Fare-Obersteiner referred additional questions to previous comments from President Charles J. Dougherty about the union drive.
In an April statement, Dougherty said “it is important to recognize that this case is not about the rights of working men and women to organize. Duquesne is committed to the church's concern that the dignity of working men and women be respected, and that they have fair pay and safe working conditions.”
Rather, he said, “This case is about Duquesne's protection under the First Amendment from an unconstitutional intrusion of government control over us as a religious institution. The fact that the Steelworkers say that Duquesne's effort to protect that right 'is not about God or religion’ fully demonstrates their complete lack of understanding and denial of this university's religious mission and identity.”
In response, Sowards and others pushing for the union at Duquesne point to other Catholic colleges and universities, such as St. Francis College and Georgetown University, that have not opposed adjunct union drives.
Georgetown’s Kalmanovitz Initiative for Labor and the Working Poor recently released a report detailing how the university was able to recognize its Service Employees International Union-affiliated adjunct union with relative ease several years ago.

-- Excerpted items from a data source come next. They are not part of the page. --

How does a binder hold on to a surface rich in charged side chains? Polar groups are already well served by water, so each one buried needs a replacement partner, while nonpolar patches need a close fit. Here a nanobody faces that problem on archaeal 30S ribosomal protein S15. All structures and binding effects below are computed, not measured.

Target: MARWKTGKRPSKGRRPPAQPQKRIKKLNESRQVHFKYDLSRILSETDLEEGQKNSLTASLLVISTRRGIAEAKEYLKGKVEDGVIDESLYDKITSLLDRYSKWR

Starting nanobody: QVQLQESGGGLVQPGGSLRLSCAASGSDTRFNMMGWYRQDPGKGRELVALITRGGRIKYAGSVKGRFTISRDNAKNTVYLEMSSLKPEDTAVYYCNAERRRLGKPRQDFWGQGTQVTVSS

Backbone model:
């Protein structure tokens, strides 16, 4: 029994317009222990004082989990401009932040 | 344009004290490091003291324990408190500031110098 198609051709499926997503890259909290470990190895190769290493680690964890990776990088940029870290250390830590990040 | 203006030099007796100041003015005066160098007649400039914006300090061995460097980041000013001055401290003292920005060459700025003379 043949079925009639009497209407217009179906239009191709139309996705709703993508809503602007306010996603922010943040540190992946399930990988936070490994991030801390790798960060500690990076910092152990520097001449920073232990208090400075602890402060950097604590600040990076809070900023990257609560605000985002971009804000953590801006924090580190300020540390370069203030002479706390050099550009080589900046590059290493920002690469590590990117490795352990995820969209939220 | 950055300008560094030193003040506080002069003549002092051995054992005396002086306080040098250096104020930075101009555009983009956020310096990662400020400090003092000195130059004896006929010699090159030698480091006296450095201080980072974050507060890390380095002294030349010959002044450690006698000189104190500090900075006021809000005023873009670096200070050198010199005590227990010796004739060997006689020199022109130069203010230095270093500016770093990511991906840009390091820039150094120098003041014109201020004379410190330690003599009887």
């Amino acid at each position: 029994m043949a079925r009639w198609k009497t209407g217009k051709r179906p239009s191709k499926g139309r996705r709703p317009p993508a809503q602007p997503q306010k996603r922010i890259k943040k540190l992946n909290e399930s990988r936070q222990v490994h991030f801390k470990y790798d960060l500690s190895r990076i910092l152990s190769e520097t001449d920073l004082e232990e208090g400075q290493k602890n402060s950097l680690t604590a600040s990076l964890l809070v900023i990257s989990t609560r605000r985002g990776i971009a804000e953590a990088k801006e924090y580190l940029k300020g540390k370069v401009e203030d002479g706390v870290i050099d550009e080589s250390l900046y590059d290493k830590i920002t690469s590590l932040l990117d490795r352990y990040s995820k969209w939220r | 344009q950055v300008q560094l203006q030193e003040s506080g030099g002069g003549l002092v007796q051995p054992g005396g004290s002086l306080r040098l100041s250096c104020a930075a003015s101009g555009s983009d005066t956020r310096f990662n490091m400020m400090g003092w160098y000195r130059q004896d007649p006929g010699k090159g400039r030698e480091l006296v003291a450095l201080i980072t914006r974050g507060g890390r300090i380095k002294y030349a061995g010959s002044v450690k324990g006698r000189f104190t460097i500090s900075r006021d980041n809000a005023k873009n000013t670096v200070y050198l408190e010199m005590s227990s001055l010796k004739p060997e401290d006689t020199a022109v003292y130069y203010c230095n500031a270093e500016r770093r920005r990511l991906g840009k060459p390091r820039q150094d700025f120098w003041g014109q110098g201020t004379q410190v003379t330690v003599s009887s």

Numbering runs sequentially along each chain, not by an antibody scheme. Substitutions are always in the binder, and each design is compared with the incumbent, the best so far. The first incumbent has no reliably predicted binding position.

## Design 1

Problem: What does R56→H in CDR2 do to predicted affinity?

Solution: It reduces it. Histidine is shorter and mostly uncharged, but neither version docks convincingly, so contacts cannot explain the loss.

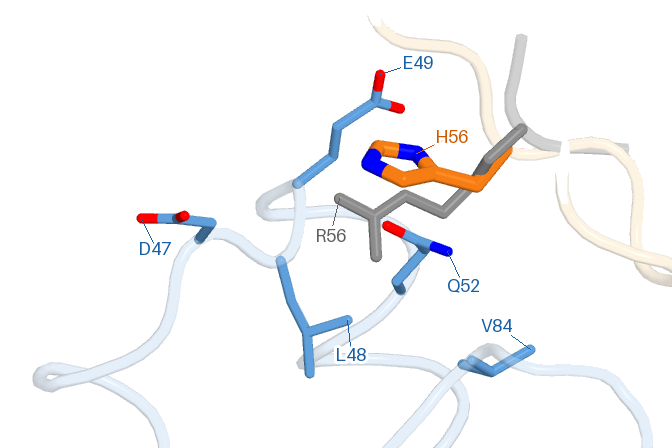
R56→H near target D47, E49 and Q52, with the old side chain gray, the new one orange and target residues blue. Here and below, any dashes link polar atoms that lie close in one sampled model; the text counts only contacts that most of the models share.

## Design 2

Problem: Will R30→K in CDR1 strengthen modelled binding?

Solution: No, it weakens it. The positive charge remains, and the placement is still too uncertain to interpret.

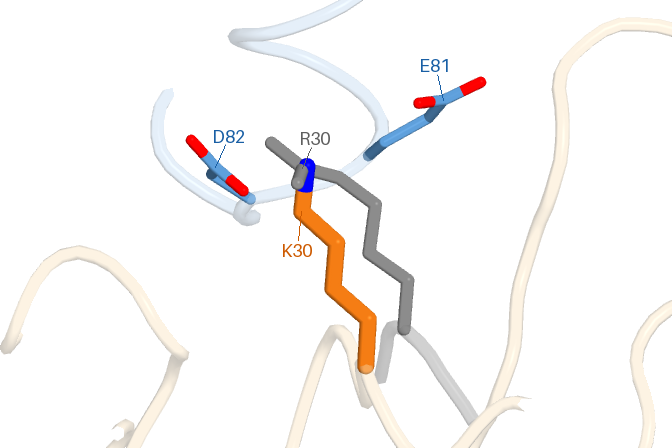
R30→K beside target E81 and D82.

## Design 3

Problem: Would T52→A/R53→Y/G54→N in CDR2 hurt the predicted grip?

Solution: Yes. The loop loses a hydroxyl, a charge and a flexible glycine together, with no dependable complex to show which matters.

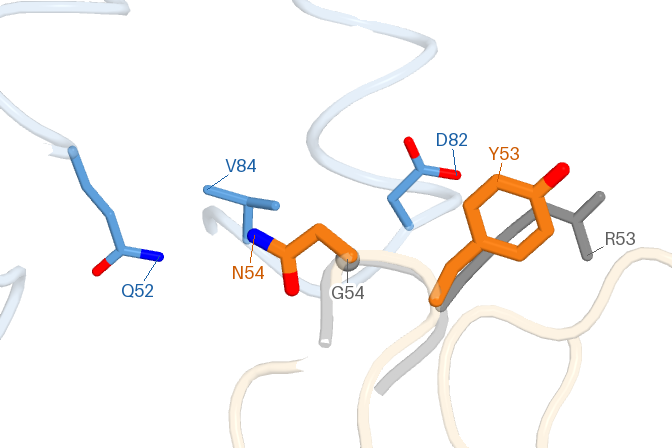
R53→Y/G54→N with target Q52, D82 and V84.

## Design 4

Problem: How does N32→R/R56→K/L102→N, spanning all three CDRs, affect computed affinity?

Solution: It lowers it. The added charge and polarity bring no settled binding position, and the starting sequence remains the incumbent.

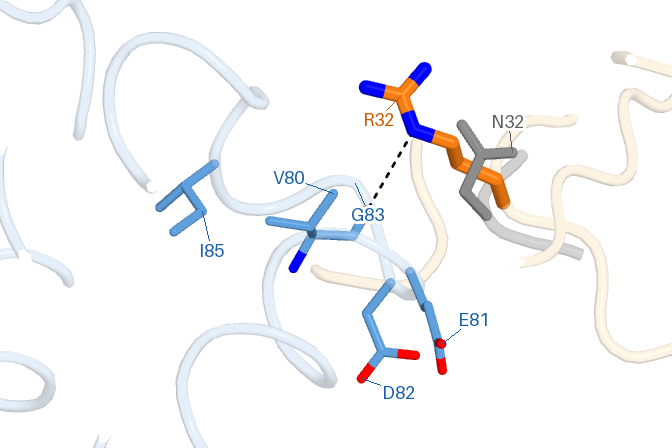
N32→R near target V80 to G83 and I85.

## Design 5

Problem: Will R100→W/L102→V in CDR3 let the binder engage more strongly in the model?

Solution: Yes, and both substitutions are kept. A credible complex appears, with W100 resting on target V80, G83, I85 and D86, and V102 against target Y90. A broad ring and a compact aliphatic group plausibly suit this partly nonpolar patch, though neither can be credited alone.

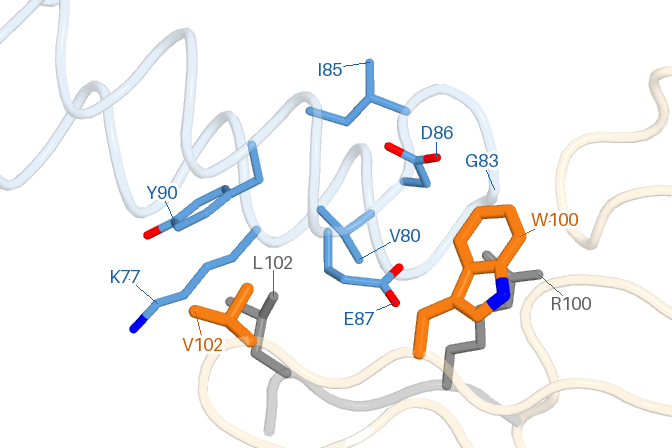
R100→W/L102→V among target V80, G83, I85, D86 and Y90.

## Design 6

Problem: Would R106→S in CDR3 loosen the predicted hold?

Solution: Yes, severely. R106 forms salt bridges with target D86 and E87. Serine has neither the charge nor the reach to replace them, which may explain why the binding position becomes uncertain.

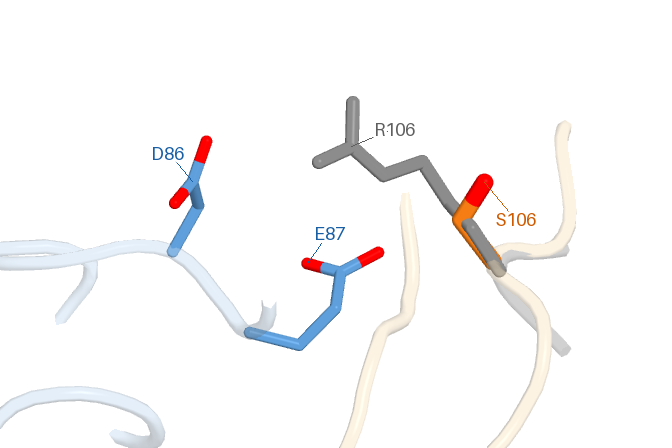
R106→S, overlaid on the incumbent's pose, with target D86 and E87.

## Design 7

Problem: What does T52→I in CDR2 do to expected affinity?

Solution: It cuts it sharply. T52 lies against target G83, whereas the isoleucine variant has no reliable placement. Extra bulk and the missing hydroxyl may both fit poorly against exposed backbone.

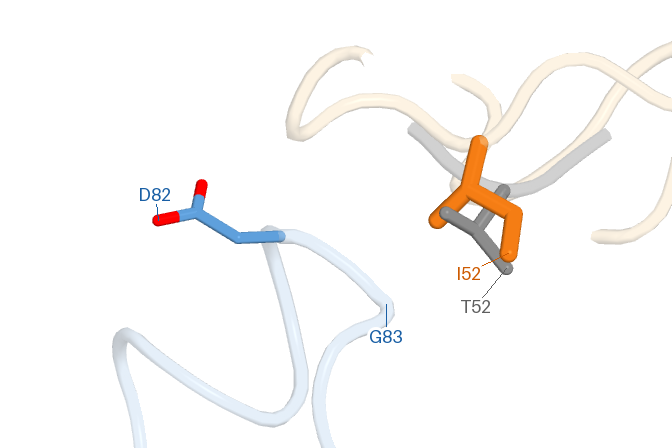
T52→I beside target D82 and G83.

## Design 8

Nick Wertsch, a program coordinator at Kalmanovitz who helped write the report, said adjuncts and administrators attributed the painless process to the university’s Jesuit Just Employment Policy. The policy, established in 2005, prior to the union drive, said that the university would offer a living wage and not oppose workers’ right to organize, regardless of their full-time or contract status. The policy was born of student protests over janitorial staff working conditions, Wertsch said, and by the time the adjunct question arose, it was something of a “done deal.”
“Georgetown had already decided how it was going to handle this issue on campus,” he said. “The Just Employment Policy was really fundamental in creating an atmosphere in which discussions don't get out of hand — where it’s not scary for adjuncts and administrators don’t get worried or think, ‘Are people plotting against us?’”
‘Unnecessary and Gratuitous’
William Herbert, executive director for the National Center for the Study of Collective Bargaining and the Professions at Hunter College of the City University of New York, also said he’d never seen language like the Duquesne footnote, and called it “unnecessary and gratuitous.”
“It is very unusual for an employer to signal such intentions in writing, never mind in a brief submitted to the NLRB, during the pendency of a representation case,” he said.
At the same time, Herbert added, the comment is “logically consistent with Duquesne’s position that it is constitutionally immune" from the labor relations act prohibiting union-busting by employers.
Herbert said he didn’t know why the university would have included such language in its request for review. But he noted that if Duquesne’s legal argument against NLRB jurisdiction is eventually successful, “any future decision not to rehire Benjamin and Davis would not be challengeable under the federal prohibition against discrimination for engaging in protected concerted activity.”
More globally, Herbert later added via email, the “full footnote reflects the centrality of the interrelationship between efforts by adjunct faculty to unionize and questions of job security and academic freedom.”